A Breakdown of Healthcare Data Mining
Data mining is the process of examining a large pre-existing pool of data in order to get new information from it. Data mining is the computing process of discovering patterns in large data sets involving methods at the intersection of machine learning, statistics, and database systems. It is an interdisciplinary subfield of computer science. Many industries successfully use data mining such as the business world, the education industry, government organizations such as transportation among many other including of course the healthcare industry. It helps the retail industry model customer response. It helps banks predict customer profitability. It serves similar use cases in telecom, manufacturing, the automotive industry, higher education, life sciences, and more. Healthcare Data Mining is of great importance in the healthcare industry as it enables health systems to systematically use data and analytics to identify inefficiencies and best practices that improve care and reduce cost. Some medical and research experts in the healthcare industry believe the opportunities to improve care and reduce costs concurrently could apply to as much as 30% of overall healthcare spending. This could be a win/win overall for the entire industry. However, due to the complexity of healthcare and a slower rate of technology adoption, the healthcare industry lags behind other industries in implementing effective data mining and analytic strategies. In the healthcare industry, data mining has for the most part, been just an academic exercise with only a few pragmatic and real life success stories. Academicians and researchers are using data-mining approaches like decision trees, clusters, neural networks, and time series to publish research. The Healthcare industry, however, has always been slow to incorporate the latest research in Healthcare Data Mining into everyday practice.
Some healthcare organizations choose to use the Enterprise data approach as an attempt to slowly ease into data mining. This approach is explained briefly below
Enterprise Data Model Approach
The enterprise data model approach uses the top-down method in the handling of data. The goal of this approach is to model the database to perfection from the onset. It determines in advance everything that needs to be analyzed in order to improve outcomes and patient satisfaction.
This approach involves building a secondary system that receives data from systems that already exist. Extracting data from existing systems and making it all play well together in a net-new system can get very very complicated. However, with patience, the right skills, and a bit of magic, it’s possible but it is incredibly time-consuming and expensive. The complexity of this model and how long it takes to actually get value is one setback and significant downside of this model. Other downsides are: This model binds data very early, and once data is bound, it becomes very difficult and time-consuming to make changes. In healthcare, business rules, use cases, and vocabularies change rapidly. Hence you can get stuck with outdated terminology. Another setback is that this model tends to disregard the realities of the data in an organization.

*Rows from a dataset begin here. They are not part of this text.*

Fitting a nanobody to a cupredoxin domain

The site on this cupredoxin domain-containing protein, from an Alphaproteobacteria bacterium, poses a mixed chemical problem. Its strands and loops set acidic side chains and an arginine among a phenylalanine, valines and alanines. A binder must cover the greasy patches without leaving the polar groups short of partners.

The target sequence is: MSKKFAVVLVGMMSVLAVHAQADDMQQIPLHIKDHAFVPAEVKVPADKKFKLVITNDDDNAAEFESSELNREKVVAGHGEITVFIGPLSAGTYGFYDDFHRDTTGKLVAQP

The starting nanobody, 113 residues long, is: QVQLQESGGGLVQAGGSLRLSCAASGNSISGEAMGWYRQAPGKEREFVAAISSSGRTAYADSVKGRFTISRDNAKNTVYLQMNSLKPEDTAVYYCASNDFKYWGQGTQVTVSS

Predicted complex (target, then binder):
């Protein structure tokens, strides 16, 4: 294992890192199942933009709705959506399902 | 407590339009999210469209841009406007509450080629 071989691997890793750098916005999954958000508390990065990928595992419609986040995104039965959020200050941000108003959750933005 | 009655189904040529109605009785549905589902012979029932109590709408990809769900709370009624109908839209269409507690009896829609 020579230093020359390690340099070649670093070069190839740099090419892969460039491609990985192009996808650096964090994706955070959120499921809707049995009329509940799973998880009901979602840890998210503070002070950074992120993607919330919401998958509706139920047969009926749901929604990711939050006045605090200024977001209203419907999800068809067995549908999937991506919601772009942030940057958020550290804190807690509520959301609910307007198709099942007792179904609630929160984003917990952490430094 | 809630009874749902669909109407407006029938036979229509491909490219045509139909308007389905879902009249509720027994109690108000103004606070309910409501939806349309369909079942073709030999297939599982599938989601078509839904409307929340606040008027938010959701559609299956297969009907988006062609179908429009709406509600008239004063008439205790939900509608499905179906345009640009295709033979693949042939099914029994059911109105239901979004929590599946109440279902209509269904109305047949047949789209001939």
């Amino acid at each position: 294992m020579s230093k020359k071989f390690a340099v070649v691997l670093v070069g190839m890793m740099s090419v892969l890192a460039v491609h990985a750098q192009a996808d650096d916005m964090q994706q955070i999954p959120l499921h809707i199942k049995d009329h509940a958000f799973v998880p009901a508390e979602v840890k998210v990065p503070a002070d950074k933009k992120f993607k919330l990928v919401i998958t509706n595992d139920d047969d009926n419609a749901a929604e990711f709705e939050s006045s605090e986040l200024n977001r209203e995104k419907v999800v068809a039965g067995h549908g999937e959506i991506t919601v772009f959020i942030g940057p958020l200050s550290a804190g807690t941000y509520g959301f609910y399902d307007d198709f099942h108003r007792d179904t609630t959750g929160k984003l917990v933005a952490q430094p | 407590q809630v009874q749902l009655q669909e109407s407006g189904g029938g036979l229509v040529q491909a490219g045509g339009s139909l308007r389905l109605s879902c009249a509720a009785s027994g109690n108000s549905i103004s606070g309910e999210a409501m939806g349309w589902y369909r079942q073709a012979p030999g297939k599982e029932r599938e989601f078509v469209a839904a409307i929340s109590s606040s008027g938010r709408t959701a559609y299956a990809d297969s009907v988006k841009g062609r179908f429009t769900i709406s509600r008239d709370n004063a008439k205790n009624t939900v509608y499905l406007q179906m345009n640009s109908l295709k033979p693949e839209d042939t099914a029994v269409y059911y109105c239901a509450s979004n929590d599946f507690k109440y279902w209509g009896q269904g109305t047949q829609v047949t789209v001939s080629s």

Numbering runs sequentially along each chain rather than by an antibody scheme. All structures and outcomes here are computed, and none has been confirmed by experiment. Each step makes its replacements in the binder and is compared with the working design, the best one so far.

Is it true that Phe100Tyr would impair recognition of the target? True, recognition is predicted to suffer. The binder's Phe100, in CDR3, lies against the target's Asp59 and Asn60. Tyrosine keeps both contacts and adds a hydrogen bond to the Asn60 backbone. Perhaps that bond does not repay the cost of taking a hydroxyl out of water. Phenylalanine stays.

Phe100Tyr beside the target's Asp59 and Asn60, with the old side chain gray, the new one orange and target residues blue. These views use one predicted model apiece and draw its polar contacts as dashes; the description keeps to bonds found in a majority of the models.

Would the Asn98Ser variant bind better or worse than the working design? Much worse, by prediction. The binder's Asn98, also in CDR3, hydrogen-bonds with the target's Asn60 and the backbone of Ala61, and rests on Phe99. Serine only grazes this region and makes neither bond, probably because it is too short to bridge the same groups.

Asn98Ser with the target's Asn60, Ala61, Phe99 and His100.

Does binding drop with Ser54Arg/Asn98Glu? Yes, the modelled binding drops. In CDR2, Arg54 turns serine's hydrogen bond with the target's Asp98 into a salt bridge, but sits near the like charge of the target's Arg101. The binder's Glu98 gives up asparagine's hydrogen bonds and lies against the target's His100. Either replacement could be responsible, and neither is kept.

However, the most effective strategy for taking data mining beyond the realm of academic research is the three systems approach. Implementing all three systems is the key to driving real-world improvement with Healthcare Data Mining. Unfortunately, very few healthcare organizations implement all three of these systems.
These three systems are:
The analytics system: This system includes the technology and the expertise to gather data, make sense of it and standardize measurements.

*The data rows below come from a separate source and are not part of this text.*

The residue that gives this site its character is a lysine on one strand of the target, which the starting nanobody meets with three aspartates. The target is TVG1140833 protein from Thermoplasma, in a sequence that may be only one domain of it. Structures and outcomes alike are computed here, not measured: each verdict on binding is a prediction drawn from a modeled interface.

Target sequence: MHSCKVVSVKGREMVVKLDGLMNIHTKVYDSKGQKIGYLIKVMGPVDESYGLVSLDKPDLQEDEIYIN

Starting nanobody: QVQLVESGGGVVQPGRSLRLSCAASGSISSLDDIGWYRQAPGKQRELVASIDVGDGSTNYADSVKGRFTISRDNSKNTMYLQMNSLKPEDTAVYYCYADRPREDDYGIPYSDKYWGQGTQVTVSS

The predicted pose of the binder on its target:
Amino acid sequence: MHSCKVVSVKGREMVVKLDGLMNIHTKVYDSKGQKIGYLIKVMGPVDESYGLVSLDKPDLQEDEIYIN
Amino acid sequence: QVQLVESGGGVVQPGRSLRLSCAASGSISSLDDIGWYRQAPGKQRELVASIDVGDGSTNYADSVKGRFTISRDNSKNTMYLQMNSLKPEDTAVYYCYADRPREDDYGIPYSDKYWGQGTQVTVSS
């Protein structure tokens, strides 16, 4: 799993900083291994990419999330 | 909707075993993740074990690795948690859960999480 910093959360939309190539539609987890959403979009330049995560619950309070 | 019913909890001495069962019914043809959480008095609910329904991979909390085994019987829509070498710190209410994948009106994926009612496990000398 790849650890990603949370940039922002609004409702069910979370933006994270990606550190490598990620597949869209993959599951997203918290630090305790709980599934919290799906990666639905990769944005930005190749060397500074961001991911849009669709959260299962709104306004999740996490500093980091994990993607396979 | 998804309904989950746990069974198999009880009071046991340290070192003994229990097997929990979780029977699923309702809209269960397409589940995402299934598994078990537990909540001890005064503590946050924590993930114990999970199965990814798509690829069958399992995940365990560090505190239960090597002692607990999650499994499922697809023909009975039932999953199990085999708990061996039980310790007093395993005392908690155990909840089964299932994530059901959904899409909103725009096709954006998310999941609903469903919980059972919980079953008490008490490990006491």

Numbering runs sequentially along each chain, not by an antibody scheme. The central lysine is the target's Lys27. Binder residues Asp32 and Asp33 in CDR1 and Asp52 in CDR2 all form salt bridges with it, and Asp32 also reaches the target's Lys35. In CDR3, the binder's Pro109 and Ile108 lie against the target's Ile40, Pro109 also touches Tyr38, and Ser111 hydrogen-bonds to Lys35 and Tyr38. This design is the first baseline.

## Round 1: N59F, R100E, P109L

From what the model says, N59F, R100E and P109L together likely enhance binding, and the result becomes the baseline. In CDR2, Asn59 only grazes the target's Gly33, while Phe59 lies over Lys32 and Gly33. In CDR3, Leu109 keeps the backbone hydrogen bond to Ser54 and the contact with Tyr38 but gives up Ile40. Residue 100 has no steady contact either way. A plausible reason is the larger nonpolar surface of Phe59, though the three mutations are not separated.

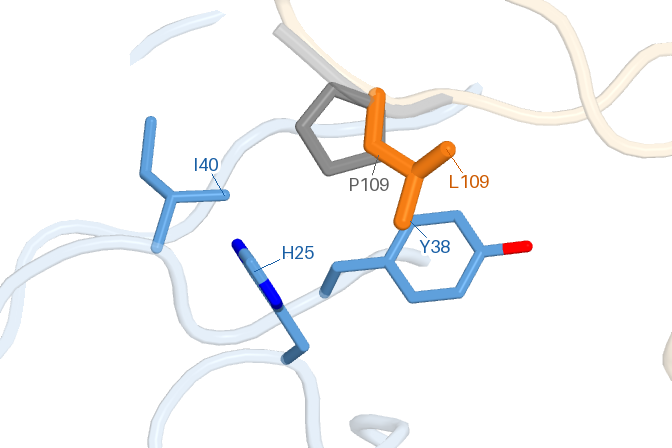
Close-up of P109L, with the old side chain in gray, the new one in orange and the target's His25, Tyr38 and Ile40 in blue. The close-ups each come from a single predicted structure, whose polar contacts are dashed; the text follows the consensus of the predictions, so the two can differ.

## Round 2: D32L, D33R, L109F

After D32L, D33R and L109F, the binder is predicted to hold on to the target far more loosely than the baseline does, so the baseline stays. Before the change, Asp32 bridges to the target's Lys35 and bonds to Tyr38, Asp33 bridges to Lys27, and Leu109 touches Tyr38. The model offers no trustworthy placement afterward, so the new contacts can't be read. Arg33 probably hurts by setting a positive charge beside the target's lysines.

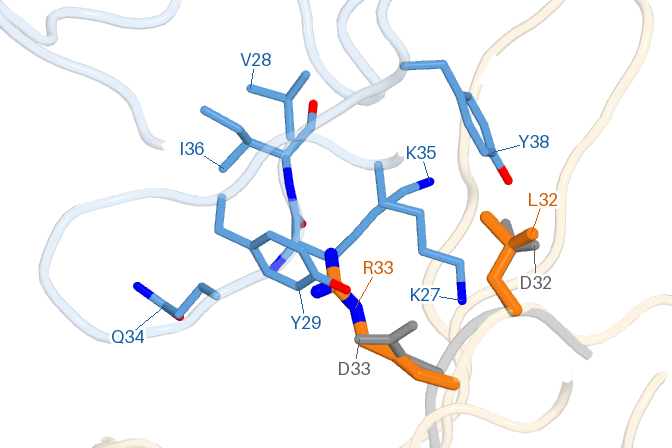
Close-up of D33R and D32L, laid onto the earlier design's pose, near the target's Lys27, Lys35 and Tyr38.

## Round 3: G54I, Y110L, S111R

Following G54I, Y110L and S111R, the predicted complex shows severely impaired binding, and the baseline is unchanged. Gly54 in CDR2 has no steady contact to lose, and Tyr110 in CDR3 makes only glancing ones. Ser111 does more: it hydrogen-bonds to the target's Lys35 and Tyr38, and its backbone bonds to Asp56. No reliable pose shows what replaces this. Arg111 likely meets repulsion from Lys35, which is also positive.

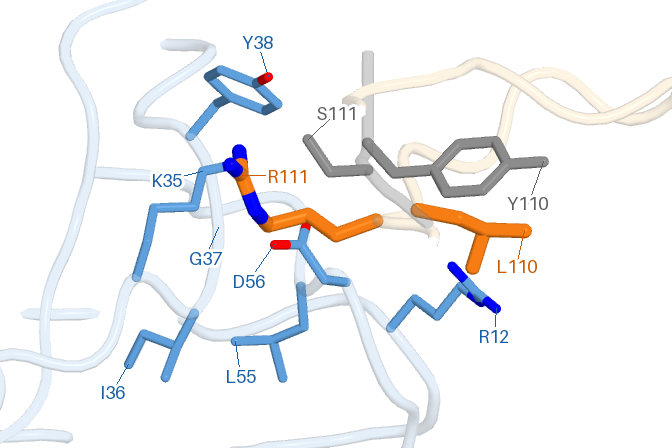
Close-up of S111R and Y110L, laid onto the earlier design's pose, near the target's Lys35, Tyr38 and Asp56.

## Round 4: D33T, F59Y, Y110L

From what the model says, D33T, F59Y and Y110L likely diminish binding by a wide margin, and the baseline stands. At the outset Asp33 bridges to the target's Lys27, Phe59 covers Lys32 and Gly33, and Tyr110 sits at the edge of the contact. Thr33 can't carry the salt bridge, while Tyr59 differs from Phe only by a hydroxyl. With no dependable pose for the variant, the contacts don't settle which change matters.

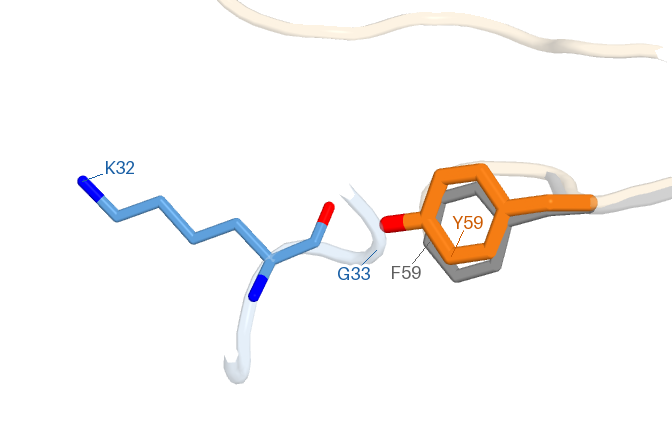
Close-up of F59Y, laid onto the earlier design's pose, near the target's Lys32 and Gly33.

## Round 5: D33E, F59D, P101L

The best practice system: The best practice system involves standardizing knowledge work—systematically applying evidence-based best practices to care delivery. A strong best practice system enables organizations to put the latest medical evidence into practice quickly.
The adoption system: This system involves driving change management through new organizational structures. In particular, it involves implementing team structures that will enable consistent, enterprise-wide adoption of best practices.